The Halifax Wolverines (sometimes; Halifax Wolves) were an amateur men's senior ice hockey team based in Halifax, Nova Scotia. The team won the 1935 Allan Cup, and were nominated to represent Canada in ice hockey at the 1936 Winter Olympics but disbanded before playing in the Olympics.

==History==
The Maritimes saw growth in senior ice hockey during the Great Depression in Canada, as men sought to make a living and it was reported by The Winnipeg Tribune as common knowledge that amateurs were being paid to play in the Maritimes. In December 1934, Canadian Amateur Hockey Association (CAHA) president E. A. Gilroy asked the Maritime Amateur Hockey Association to make a declaration on operating a commercial league which was considered professionalism and not allowed. After a month of negotiations, a senior league was approved that included the Halifax Wolverines.
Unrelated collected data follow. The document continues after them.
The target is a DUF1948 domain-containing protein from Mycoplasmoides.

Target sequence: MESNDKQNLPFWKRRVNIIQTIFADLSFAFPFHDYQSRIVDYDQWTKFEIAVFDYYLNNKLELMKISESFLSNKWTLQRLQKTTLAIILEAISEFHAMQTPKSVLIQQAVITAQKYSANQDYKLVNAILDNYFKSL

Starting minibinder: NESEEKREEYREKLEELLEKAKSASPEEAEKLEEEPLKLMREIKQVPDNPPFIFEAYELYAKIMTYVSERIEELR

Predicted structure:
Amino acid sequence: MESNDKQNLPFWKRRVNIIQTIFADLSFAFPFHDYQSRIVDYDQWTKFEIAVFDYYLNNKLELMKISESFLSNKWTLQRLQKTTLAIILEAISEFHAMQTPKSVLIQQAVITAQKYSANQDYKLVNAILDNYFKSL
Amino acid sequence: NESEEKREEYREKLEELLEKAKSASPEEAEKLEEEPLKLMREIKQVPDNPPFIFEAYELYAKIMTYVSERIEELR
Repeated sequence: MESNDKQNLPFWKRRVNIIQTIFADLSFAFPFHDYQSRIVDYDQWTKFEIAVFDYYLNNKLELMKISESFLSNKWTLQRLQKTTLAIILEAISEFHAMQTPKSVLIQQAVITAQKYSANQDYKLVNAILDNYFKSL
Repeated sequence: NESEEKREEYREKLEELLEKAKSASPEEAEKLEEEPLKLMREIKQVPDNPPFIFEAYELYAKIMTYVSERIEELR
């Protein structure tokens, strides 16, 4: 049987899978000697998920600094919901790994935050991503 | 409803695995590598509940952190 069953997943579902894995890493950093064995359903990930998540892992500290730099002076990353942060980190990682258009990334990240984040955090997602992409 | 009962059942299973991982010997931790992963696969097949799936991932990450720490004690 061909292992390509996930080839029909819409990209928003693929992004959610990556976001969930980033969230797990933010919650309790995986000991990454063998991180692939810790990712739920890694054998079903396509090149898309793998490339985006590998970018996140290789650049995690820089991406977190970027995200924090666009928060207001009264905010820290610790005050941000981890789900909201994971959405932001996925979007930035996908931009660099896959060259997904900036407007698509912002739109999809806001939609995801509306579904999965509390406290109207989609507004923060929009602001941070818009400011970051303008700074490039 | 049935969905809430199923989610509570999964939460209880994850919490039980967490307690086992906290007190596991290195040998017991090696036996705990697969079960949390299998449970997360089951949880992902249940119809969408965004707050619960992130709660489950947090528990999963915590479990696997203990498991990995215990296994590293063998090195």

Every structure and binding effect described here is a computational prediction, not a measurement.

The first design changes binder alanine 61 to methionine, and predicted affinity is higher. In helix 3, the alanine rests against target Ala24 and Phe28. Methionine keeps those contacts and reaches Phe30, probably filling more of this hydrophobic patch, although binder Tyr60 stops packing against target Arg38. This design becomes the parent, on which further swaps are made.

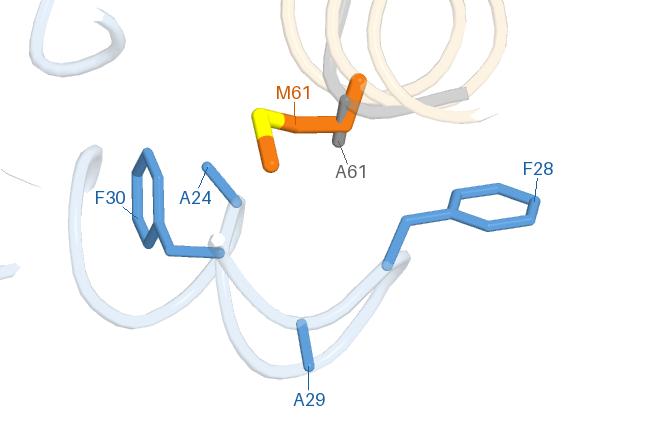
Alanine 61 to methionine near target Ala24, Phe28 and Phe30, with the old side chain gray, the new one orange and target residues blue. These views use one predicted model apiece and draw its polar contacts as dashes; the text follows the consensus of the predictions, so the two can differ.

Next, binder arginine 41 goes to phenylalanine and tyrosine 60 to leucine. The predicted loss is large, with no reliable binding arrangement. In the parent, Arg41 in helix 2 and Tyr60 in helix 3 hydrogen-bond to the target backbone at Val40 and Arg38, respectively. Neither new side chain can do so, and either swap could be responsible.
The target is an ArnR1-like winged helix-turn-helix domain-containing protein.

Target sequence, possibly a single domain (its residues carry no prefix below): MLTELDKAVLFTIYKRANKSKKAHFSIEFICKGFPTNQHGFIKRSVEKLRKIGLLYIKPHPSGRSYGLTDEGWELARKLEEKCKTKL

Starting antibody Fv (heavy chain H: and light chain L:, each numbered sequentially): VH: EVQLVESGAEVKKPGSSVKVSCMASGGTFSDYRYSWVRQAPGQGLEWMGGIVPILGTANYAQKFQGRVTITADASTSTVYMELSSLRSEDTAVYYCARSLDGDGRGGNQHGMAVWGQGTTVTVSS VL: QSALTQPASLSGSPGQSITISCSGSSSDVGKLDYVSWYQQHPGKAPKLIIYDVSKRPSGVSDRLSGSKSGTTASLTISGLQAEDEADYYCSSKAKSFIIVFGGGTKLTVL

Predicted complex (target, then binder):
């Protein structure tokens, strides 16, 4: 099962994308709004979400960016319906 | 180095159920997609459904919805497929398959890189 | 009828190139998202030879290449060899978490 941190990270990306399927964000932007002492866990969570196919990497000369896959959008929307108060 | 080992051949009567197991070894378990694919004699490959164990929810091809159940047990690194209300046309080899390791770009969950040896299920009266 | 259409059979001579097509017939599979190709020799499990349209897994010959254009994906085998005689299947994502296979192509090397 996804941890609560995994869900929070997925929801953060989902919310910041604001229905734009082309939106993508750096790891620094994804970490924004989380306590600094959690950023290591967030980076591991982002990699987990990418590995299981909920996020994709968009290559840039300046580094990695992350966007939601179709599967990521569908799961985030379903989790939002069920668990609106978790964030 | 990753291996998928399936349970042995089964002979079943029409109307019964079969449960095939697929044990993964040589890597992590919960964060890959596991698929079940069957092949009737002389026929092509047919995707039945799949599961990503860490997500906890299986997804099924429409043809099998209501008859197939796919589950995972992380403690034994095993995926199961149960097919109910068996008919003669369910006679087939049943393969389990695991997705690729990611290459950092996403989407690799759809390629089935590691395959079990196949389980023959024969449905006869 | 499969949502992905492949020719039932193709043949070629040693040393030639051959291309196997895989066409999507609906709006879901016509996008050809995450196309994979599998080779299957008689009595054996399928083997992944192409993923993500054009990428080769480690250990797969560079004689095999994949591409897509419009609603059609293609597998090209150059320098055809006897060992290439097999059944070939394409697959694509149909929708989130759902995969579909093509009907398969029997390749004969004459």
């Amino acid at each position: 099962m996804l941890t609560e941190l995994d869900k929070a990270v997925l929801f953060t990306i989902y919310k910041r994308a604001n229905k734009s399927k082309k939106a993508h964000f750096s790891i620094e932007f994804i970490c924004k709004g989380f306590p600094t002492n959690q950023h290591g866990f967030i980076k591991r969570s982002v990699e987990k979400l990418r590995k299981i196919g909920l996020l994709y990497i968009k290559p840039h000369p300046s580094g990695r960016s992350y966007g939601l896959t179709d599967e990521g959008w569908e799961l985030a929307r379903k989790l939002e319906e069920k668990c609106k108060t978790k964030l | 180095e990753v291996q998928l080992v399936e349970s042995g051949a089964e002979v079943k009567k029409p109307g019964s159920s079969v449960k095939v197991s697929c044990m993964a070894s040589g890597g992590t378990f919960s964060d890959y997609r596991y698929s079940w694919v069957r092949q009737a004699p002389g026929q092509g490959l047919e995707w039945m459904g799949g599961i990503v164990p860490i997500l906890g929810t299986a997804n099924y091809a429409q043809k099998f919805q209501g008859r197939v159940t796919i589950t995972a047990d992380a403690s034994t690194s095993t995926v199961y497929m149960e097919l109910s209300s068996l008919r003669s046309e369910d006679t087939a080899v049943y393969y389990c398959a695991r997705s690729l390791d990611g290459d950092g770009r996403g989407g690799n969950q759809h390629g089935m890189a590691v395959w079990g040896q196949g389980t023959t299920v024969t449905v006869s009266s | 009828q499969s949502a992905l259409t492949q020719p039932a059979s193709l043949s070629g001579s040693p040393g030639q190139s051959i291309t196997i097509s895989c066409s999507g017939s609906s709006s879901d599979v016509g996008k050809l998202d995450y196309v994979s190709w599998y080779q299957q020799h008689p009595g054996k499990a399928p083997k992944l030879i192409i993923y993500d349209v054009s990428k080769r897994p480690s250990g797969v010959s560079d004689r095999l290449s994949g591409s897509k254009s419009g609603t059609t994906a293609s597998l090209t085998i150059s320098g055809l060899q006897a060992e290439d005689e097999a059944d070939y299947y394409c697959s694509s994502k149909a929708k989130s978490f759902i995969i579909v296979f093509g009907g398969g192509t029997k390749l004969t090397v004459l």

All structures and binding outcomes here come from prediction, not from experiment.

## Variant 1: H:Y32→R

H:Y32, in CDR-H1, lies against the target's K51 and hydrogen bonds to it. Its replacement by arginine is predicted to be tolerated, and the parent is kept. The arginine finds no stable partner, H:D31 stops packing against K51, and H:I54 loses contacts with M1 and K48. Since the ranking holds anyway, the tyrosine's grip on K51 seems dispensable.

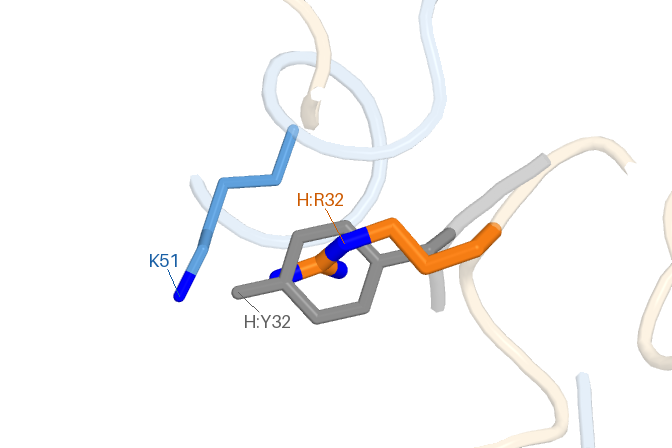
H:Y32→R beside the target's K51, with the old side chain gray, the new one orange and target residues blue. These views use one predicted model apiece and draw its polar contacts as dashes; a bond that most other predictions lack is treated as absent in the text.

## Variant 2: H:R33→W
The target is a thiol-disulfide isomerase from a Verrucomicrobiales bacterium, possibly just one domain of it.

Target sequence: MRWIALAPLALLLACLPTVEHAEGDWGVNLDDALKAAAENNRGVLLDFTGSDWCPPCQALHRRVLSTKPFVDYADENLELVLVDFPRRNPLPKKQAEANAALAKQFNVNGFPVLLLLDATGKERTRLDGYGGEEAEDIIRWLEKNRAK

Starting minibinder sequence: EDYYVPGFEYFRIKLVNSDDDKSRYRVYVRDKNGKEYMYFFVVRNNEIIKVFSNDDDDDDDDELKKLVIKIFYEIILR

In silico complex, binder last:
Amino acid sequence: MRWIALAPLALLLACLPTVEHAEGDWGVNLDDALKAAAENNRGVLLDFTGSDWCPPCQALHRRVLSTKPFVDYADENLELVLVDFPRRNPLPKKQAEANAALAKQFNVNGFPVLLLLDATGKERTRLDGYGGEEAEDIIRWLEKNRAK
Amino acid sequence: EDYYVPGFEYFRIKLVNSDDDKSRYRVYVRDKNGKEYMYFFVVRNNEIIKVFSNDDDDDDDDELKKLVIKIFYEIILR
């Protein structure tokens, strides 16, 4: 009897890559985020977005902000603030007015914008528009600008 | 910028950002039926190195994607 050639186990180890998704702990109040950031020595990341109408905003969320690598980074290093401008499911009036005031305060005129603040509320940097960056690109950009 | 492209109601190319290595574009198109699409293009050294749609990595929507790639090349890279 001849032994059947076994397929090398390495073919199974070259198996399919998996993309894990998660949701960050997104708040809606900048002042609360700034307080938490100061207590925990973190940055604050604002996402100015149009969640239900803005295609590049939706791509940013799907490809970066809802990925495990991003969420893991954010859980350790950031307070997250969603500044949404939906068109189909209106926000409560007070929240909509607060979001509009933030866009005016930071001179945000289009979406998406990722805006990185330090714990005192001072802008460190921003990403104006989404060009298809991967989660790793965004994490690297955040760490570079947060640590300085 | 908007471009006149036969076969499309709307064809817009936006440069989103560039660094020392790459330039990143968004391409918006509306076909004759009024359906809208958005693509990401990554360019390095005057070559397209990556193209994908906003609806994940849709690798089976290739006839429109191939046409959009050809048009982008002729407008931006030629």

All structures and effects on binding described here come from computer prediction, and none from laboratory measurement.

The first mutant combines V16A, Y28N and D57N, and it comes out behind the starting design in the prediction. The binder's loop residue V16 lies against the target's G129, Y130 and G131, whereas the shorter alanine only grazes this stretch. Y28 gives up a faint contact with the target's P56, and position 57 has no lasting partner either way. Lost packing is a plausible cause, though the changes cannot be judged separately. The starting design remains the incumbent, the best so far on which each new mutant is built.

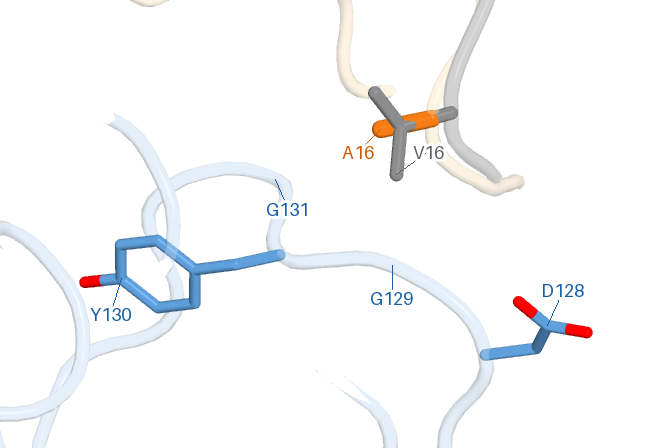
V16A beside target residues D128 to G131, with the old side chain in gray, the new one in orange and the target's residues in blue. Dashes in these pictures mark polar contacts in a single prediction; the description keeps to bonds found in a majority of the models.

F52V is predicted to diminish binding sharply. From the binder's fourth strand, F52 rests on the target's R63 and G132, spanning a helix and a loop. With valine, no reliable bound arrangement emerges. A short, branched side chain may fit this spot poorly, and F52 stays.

The Wolverines won the 1935 Allan Cup and were invited to represent Canada in ice hockey at the 1936 Winter Olympics, but disbanded before the following season. Attempts were made to bring the Wolverines team back together for the Olympics according to Amateur Athletic Union of Canada president W. A. Fry, but its players had gone separate ways for personal and financial reasons. In December 1935, Fry announced the Port Arthur Bearcats who were runners up in the 1935 Allan Cup, as "the logical choice" to represent Canada. In January 1936, four members of the Wolverines were invited to play with Port Arthur at the Olympics, but declined when travel expenses were not covered for their families. Fry defended the decision by Gilroy, stating that it was not their responsibility to cover expenses beyond the players. Canadian Olympic Committee secretary-treasurer Fred Marples denied that there had been any agreement to take care of the players' families while they were at the Olympics, and that the Halifax players had left the team voluntarily because they could not get what they wanted in terms of money.

As a result of the Wolverines not playing at the Olympics due to financial issues, the CAHA formed a committee to study the definition of an amateur hockey player with relation to eligibility for international competition. This led to the amateur reforms championed by W. G. Hardy and George Dudley which allowed for travel expenses and compensation of lost wages.